BEGIN Records for processing

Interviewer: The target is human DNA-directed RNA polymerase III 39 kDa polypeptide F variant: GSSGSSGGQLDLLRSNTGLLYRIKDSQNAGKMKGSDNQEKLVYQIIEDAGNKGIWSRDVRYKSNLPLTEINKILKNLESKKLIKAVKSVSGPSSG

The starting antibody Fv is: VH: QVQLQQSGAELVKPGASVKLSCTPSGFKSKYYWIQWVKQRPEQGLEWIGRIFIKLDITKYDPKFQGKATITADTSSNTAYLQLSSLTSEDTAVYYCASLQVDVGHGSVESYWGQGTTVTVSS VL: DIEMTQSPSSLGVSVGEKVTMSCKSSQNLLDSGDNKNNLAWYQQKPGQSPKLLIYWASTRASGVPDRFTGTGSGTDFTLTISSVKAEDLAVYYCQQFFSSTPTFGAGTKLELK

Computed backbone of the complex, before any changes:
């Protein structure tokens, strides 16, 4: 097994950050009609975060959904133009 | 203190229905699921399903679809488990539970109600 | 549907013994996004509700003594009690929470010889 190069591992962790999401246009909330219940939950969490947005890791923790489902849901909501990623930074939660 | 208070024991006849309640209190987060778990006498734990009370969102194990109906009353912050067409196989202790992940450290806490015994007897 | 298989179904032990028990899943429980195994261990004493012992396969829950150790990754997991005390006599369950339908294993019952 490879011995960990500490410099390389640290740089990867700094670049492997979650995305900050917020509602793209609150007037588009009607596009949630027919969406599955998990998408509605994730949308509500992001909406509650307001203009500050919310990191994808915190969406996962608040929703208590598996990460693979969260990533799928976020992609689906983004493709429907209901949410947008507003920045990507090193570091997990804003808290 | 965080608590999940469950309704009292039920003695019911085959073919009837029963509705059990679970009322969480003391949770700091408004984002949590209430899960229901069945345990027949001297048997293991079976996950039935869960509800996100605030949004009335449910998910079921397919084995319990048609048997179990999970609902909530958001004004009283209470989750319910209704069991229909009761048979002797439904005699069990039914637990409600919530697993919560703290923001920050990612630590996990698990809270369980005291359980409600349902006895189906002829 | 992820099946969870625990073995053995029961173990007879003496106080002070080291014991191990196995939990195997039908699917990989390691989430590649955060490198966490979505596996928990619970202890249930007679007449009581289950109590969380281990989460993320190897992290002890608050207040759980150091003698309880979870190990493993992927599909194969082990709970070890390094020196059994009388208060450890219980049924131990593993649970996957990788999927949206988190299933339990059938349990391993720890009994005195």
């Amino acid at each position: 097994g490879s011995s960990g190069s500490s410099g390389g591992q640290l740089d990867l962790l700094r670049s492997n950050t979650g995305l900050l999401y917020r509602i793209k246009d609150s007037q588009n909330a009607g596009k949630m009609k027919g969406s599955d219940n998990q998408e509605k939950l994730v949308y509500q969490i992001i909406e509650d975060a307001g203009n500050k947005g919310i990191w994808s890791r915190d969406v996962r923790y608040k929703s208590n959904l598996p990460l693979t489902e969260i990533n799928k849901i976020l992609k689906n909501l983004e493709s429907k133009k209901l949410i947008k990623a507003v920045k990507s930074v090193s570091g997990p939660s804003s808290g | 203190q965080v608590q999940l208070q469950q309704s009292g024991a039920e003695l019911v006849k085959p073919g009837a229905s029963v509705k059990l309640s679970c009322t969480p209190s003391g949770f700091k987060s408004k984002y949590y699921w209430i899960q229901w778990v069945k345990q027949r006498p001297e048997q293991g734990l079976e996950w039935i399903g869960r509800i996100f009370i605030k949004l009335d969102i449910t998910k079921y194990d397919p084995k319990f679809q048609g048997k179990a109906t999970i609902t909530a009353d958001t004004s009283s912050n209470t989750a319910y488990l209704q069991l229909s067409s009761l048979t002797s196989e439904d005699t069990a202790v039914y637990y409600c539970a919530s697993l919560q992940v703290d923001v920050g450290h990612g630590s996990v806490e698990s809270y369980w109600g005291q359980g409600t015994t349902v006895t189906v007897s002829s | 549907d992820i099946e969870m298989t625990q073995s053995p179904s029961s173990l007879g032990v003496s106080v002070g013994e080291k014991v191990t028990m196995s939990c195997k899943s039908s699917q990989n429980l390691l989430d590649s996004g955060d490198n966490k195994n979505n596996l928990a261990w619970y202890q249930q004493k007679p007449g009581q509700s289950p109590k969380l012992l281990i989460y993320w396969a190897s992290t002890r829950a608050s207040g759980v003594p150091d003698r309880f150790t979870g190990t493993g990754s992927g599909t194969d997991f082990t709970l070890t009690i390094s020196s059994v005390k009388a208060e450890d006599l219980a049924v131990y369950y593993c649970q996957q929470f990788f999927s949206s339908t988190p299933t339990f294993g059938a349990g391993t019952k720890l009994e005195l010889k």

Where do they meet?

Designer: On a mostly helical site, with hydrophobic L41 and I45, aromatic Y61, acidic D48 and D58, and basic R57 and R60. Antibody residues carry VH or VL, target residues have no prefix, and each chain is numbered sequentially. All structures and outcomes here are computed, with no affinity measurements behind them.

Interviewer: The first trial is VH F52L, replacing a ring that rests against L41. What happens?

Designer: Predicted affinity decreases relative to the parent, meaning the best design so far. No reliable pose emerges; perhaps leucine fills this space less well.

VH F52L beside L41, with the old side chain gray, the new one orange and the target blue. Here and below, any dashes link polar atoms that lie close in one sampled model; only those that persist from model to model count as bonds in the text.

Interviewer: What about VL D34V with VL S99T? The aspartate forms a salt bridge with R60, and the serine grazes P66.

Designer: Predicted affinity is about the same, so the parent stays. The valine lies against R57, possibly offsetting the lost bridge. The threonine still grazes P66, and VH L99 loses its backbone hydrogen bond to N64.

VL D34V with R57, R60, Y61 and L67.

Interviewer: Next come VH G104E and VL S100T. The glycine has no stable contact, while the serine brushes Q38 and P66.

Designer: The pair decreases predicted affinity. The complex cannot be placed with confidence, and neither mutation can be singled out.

END Records for processing

- _The problem_
Give the listing above again in full, with no word altered.

- _Answer to this task_
Interviewer: The target is human DNA-directed RNA polymerase III 39 kDa polypeptide F variant: GSSGSSGGQLDLLRSNTGLLYRIKDSQNAGKMKGSDNQEKLVYQIIEDAGNKGIWSRDVRYKSNLPLTEINKILKNLESKKLIKAVKSVSGPSSG

The starting antibody Fv is: VH: QVQLQQSGAELVKPGASVKLSCTPSGFKSKYYWIQWVKQRPEQGLEWIGRIFIKLDITKYDPKFQGKATITADTSSNTAYLQLSSLTSEDTAVYYCASLQVDVGHGSVESYWGQGTTVTVSS VL: DIEMTQSPSSLGVSVGEKVTMSCKSSQNLLDSGDNKNNLAWYQQKPGQSPKLLIYWASTRASGVPDRFTGTGSGTDFTLTISSVKAEDLAVYYCQQFFSSTPTFGAGTKLELK

Computed backbone of the complex, before any changes:
């Protein structure tokens, strides 16, 4: 097994950050009609975060959904133009 | 203190229905699921399903679809488990539970109600 | 549907013994996004509700003594009690929470010889 190069591992962790999401246009909330219940939950969490947005890791923790489902849901909501990623930074939660 | 208070024991006849309640209190987060778990006498734990009370969102194990109906009353912050067409196989202790992940450290806490015994007897 | 298989179904032990028990899943429980195994261990004493012992396969829950150790990754997991005390006599369950339908294993019952 490879011995960990500490410099390389640290740089990867700094670049492997979650995305900050917020509602793209609150007037588009009607596009949630027919969406599955998990998408509605994730949308509500992001909406509650307001203009500050919310990191994808915190969406996962608040929703208590598996990460693979969260990533799928976020992609689906983004493709429907209901949410947008507003920045990507090193570091997990804003808290 | 965080608590999940469950309704009292039920003695019911085959073919009837029963509705059990679970009322969480003391949770700091408004984002949590209430899960229901069945345990027949001297048997293991079976996950039935869960509800996100605030949004009335449910998910079921397919084995319990048609048997179990999970609902909530958001004004009283209470989750319910209704069991229909009761048979002797439904005699069990039914637990409600919530697993919560703290923001920050990612630590996990698990809270369980005291359980409600349902006895189906002829 | 992820099946969870625990073995053995029961173990007879003496106080002070080291014991191990196995939990195997039908699917990989390691989430590649955060490198966490979505596996928990619970202890249930007679007449009581289950109590969380281990989460993320190897992290002890608050207040759980150091003698309880979870190990493993992927599909194969082990709970070890390094020196059994009388208060450890219980049924131990593993649970996957990788999927949206988190299933339990059938349990391993720890009994005195």
């Amino acid at each position: 097994g490879s011995s960990g190069s500490s410099g390389g591992q640290l740089d990867l962790l700094r670049s492997n950050t979650g995305l900050l999401y917020r509602i793209k246009d609150s007037q588009n909330a009607g596009k949630m009609k027919g969406s599955d219940n998990q998408e509605k939950l994730v949308y509500q969490i992001i909406e509650d975060a307001g203009n500050k947005g919310i990191w994808s890791r915190d969406v996962r923790y608040k929703s208590n959904l598996p990460l693979t489902e969260i990533n799928k849901i976020l992609k689906n909501l983004e493709s429907k133009k209901l949410i947008k990623a507003v920045k990507s930074v090193s570091g997990p939660s804003s808290g | 203190q965080v608590q999940l208070q469950q309704s009292g024991a039920e003695l019911v006849k085959p073919g009837a229905s029963v509705k059990l309640s679970c009322t969480p209190s003391g949770f700091k987060s408004k984002y949590y699921w209430i899960q229901w778990v069945k345990q027949r006498p001297e048997q293991g734990l079976e996950w039935i399903g869960r509800i996100f009370i605030k949004l009335d969102i449910t998910k079921y194990d397919p084995k319990f679809q048609g048997k179990a109906t999970i609902t909530a009353d958001t004004s009283s912050n209470t989750a319910y488990l209704q069991l229909s067409s009761l048979t002797s196989e439904d005699t069990a202790v039914y637990y409600c539970a919530s697993l919560q992940v703290d923001v920050g450290h990612g630590s996990v806490e698990s809270y369980w109600g005291q359980g409600t015994t349902v006895t189906v007897s002829s | 549907d992820i099946e969870m298989t625990q073995s053995p179904s029961s173990l007879g032990v003496s106080v002070g013994e080291k014991v191990t028990m196995s939990c195997k899943s039908s699917q990989n429980l390691l989430d590649s996004g955060d490198n966490k195994n979505n596996l928990a261990w619970y202890q249930q004493k007679p007449g009581q509700s289950p109590k969380l012992l281990i989460y993320w396969a190897s992290t002890r829950a608050s207040g759980v003594p150091d003698r309880f150790t979870g190990t493993g990754s992927g599909t194969d997991f082990t709970l070890t009690i390094s020196s059994v005390k009388a208060e450890d006599l219980a049924v131990y369950y593993c649970q996957q929470f990788f999927s949206s339908t988190p299933t339990f294993g059938a349990g391993t019952k720890l009994e005195l010889k």

Where do they meet?

Designer: On a mostly helical site, with hydrophobic L41 and I45, aromatic Y61, acidic D48 and D58, and basic R57 and R60. Antibody residues carry VH or VL, target residues have no prefix, and each chain is numbered sequentially. All structures and outcomes here are computed, with no affinity measurements behind them.

Interviewer: The first trial is VH F52L, replacing a ring that rests against L41. What happens?

Designer: Predicted affinity decreases relative to the parent, meaning the best design so far. No reliable pose emerges; perhaps leucine fills this space less well.

VH F52L beside L41, with the old side chain gray, the new one orange and the target blue. Here and below, any dashes link polar atoms that lie close in one sampled model; only those that persist from model to model count as bonds in the text.

Interviewer: What about VL D34V with VL S99T? The aspartate forms a salt bridge with R60, and the serine grazes P66.

Designer: Predicted affinity is about the same, so the parent stays. The valine lies against R57, possibly offsetting the lost bridge. The threonine still grazes P66, and VH L99 loses its backbone hydrogen bond to N64.

VL D34V with R57, R60, Y61 and L67.

Interviewer: Next come VH G104E and VL S100T. The glycine has no stable contact, while the serine brushes Q38 and P66.

Designer: The pair decreases predicted affinity. The complex cannot be placed with confidence, and neither mutation can be singled out.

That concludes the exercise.